Quizá lo más sorprendente para los nuevos espectadores de Mishima, sea que fue producida por Francis Ford Coppola y George Lucas, para sus catastróficos y añorados Zoetrope Studios. ¡El director de La amenaza fantasma (1999) produciendo un filme de arte, sobre la vida y muerte de un escritor filofascista, homosexual y suicida nipón! Pero es que en aquellos años, no sólo Coppola, sino también Lucas, Kasdan y hasta el propio Spielberg, eran cineastas con pretensiones, fascinados por el cine japonés. Muchos de los nombres del mejor Hollywood de los 70 y 80 encontraron inspiración en el cine oriental, en aquel entonces menos accesible que hoy.

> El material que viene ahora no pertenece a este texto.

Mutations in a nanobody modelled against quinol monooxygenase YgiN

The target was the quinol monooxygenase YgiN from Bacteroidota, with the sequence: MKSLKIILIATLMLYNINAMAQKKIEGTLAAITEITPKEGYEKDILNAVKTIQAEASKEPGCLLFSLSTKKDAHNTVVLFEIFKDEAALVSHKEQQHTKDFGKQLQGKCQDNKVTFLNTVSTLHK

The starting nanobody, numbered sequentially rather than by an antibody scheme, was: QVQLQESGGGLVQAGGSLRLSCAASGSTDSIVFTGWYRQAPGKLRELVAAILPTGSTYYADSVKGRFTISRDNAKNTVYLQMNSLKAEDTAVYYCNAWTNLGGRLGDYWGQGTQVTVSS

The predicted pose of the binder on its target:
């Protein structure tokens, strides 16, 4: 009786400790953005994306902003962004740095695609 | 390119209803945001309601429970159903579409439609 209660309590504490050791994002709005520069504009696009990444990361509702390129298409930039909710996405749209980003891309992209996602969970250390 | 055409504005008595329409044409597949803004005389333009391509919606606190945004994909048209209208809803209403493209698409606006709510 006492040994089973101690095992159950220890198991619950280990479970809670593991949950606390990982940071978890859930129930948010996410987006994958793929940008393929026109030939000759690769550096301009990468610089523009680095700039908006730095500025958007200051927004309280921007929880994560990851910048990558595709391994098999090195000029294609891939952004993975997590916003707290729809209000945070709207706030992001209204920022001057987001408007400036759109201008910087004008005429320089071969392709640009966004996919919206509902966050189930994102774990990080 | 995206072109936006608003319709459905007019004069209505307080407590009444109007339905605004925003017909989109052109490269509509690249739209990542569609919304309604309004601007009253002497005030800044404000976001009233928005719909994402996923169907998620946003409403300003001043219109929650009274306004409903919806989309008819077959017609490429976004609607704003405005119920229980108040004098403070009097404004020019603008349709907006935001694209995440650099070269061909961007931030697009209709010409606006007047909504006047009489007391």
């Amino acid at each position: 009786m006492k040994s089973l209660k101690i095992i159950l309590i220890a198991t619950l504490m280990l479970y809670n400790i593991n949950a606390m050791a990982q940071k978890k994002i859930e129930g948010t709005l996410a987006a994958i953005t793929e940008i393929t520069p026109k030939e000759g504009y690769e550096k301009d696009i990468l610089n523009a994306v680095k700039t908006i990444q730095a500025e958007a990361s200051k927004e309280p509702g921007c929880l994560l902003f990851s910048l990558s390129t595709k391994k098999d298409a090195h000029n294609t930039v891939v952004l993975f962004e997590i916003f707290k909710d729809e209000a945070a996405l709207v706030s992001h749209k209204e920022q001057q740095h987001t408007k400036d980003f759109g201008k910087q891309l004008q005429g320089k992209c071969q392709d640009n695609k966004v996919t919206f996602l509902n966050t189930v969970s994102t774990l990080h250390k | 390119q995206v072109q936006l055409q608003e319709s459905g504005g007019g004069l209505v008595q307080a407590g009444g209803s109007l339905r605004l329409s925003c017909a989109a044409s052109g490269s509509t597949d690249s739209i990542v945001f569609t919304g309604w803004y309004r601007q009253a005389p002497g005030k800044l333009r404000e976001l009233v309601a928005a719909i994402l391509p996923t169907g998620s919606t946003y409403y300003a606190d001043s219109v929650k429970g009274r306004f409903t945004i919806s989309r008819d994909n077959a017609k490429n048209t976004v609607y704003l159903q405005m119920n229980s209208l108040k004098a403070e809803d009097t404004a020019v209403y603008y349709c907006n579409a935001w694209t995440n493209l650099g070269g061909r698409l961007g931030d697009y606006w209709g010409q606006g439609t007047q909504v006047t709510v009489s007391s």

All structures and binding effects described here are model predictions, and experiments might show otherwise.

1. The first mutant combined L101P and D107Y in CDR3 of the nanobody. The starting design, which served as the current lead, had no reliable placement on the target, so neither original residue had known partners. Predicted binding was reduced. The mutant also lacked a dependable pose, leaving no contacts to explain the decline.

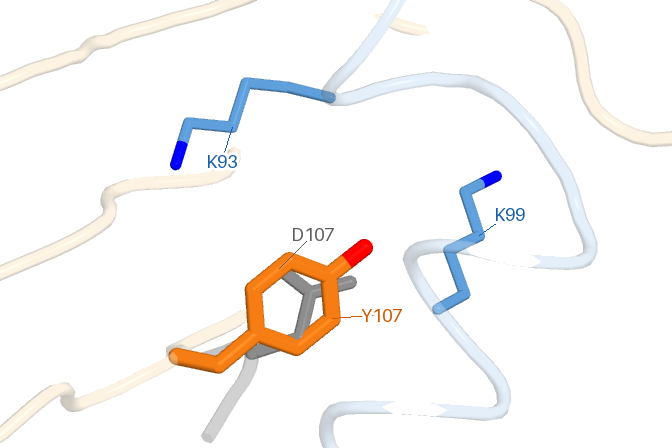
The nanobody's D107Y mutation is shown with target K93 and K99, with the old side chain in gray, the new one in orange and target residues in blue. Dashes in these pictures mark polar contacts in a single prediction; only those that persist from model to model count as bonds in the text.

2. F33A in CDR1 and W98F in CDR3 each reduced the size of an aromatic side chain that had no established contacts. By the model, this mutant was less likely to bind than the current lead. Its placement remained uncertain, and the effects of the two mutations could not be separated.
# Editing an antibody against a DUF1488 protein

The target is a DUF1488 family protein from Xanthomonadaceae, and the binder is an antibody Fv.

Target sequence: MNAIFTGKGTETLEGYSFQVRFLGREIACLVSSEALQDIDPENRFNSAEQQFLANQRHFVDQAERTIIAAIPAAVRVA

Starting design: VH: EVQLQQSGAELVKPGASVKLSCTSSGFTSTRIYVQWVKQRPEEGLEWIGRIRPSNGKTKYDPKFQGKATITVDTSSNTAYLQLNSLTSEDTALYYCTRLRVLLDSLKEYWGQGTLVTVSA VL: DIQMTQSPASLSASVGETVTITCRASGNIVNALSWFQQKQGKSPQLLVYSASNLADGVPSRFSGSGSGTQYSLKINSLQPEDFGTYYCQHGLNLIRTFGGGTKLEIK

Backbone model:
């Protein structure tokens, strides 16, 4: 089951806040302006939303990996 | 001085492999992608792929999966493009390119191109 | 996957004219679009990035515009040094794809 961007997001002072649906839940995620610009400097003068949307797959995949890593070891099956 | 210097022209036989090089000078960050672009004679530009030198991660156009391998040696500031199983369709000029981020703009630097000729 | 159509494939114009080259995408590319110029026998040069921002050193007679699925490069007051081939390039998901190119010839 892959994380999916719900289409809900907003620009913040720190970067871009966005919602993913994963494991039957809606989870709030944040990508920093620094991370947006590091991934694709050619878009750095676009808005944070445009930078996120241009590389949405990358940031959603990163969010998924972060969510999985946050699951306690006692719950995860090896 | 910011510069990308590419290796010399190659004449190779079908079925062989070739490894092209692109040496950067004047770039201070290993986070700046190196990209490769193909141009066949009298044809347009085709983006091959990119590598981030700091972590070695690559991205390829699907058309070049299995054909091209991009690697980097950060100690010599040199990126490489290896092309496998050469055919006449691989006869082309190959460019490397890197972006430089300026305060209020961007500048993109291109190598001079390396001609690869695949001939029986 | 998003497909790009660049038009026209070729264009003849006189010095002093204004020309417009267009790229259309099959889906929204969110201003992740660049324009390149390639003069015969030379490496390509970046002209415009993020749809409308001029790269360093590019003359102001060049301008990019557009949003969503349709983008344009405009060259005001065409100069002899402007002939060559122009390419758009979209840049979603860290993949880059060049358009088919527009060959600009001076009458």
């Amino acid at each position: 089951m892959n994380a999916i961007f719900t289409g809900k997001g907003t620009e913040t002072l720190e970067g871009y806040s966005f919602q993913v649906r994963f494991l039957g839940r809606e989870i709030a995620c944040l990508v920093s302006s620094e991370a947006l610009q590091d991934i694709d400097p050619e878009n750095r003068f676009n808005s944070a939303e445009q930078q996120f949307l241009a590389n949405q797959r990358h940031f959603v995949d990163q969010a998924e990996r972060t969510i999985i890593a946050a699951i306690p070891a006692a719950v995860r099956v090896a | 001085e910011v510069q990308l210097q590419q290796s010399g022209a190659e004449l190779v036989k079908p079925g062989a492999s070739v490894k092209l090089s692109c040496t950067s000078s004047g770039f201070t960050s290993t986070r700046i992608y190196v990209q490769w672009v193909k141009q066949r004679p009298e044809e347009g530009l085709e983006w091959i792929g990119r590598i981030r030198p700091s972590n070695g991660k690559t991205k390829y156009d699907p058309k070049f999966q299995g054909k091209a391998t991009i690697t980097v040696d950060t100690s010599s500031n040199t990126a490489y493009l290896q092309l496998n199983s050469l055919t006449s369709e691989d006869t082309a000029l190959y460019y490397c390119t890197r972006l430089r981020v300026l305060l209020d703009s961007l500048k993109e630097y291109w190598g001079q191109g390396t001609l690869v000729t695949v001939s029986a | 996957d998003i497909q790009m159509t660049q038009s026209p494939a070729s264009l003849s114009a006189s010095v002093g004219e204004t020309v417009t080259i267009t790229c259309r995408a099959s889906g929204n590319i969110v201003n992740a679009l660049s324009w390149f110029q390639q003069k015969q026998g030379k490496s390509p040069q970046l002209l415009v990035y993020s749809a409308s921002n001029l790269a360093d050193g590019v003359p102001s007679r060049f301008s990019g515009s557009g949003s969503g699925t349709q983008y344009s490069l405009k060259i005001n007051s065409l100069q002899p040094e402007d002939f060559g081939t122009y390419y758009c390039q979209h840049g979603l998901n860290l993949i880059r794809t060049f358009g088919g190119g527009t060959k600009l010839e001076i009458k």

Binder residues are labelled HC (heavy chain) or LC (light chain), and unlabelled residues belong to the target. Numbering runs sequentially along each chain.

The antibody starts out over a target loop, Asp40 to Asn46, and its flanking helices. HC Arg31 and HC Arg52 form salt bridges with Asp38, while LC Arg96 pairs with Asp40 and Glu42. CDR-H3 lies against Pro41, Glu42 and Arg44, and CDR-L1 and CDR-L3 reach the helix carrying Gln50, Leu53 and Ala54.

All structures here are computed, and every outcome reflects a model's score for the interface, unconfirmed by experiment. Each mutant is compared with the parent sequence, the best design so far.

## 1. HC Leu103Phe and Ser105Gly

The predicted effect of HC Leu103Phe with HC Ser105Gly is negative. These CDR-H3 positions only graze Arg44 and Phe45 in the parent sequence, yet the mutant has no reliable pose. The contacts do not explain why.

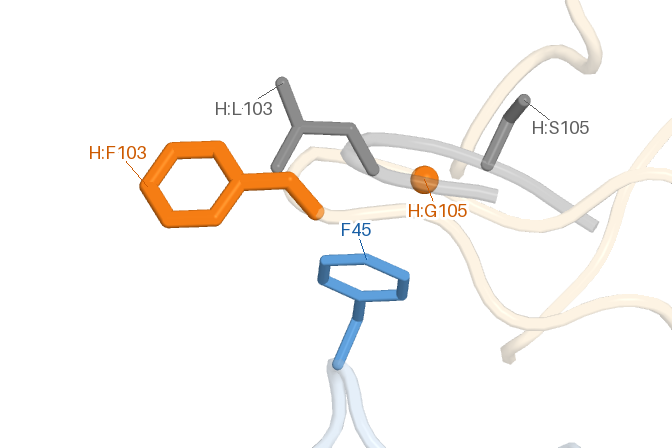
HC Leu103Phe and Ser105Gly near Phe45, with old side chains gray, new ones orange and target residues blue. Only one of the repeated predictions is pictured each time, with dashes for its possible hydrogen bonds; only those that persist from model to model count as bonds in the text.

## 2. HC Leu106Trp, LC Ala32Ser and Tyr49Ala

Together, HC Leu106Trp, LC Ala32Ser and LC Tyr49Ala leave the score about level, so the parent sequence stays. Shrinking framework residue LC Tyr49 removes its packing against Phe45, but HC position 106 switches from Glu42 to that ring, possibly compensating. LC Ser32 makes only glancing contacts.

El estilizado esteticismo, la sofisticada violencia visual y moral de directores como Scorsese, Cimino, De Palma, o, naturalmente, los propios Coppola, Lucas -hasta La guerra de las galaxias (1976) bebía de Kurosawa- y Schrader, estaba abiertamente influenciado no sólo por Kurosawa, Mizoguchi, Oshima, y otros habituales de Festivales, sino también por el cine de género, los ritualizados filmes de yakuzas, y directores casi ignorados entonces en Occidente como Suzuki, Masumura, Teshigahara, etc.
Revisar ahora Mishima es reconocer un error histórico: raros fueron los críticos -especialmente en nuestro país- que supieron entender la propuesta de Schrader en su justa medida. Hoy es evidente que pocos filmes biográficos poseen la profundidad, tanto literaria como visual, de este experimento que, sin llegar a agredir al espectador, le desafía a que penetre en el "Universo Mishima", combinando tanto pasajes de su vida, como fragmentos deliciosamente escenificados de algunas de sus obras más representativas, con una cuidadosa reconstrucción de sus últimas horas. Rindiendo homenaje a su amado cine japonés, Schrader nos da mucho más que un mero biopic. Nos obliga a compartir su pasión por un personaje tan complejo y excéntrico que, de no existir, hubiera parecido completamente imaginario. Así, desde la fascinación, desde el "interior" de su trágico protagonista, es como podemos comprender la cadena de hechos, ideas y obsesiones que le llevaron a su singular destino voluntario.
Pero recuperar este Mishima no es sólo admitir su cualidad casi de obra maestra como experimento cinematográfico, llevado a cabo con exquisito gusto por Schrader, con la colaboración de artistas como la diseñadora de vestuario Eiko Ishioka, el compositor Philip Glass o el director de fotografía John Bailey -cuyo impresionante trabajo es capaz de evocar todos los tonos y estilos, del blanco y negro al más onírico y saturado color, del cine nipón-, sino también recordar con nostalgia, no exenta de amargura, el tiempo en que Hollywood miraba al Japón. Cuando personajes hoy tan perdidos como Lucas y Spielberg arriesgaban nombre, prestigio y dinero, en un cine adulto, ambicioso y comprometido. Si lo piensas, casi dan ganas de hacerse el seppuku.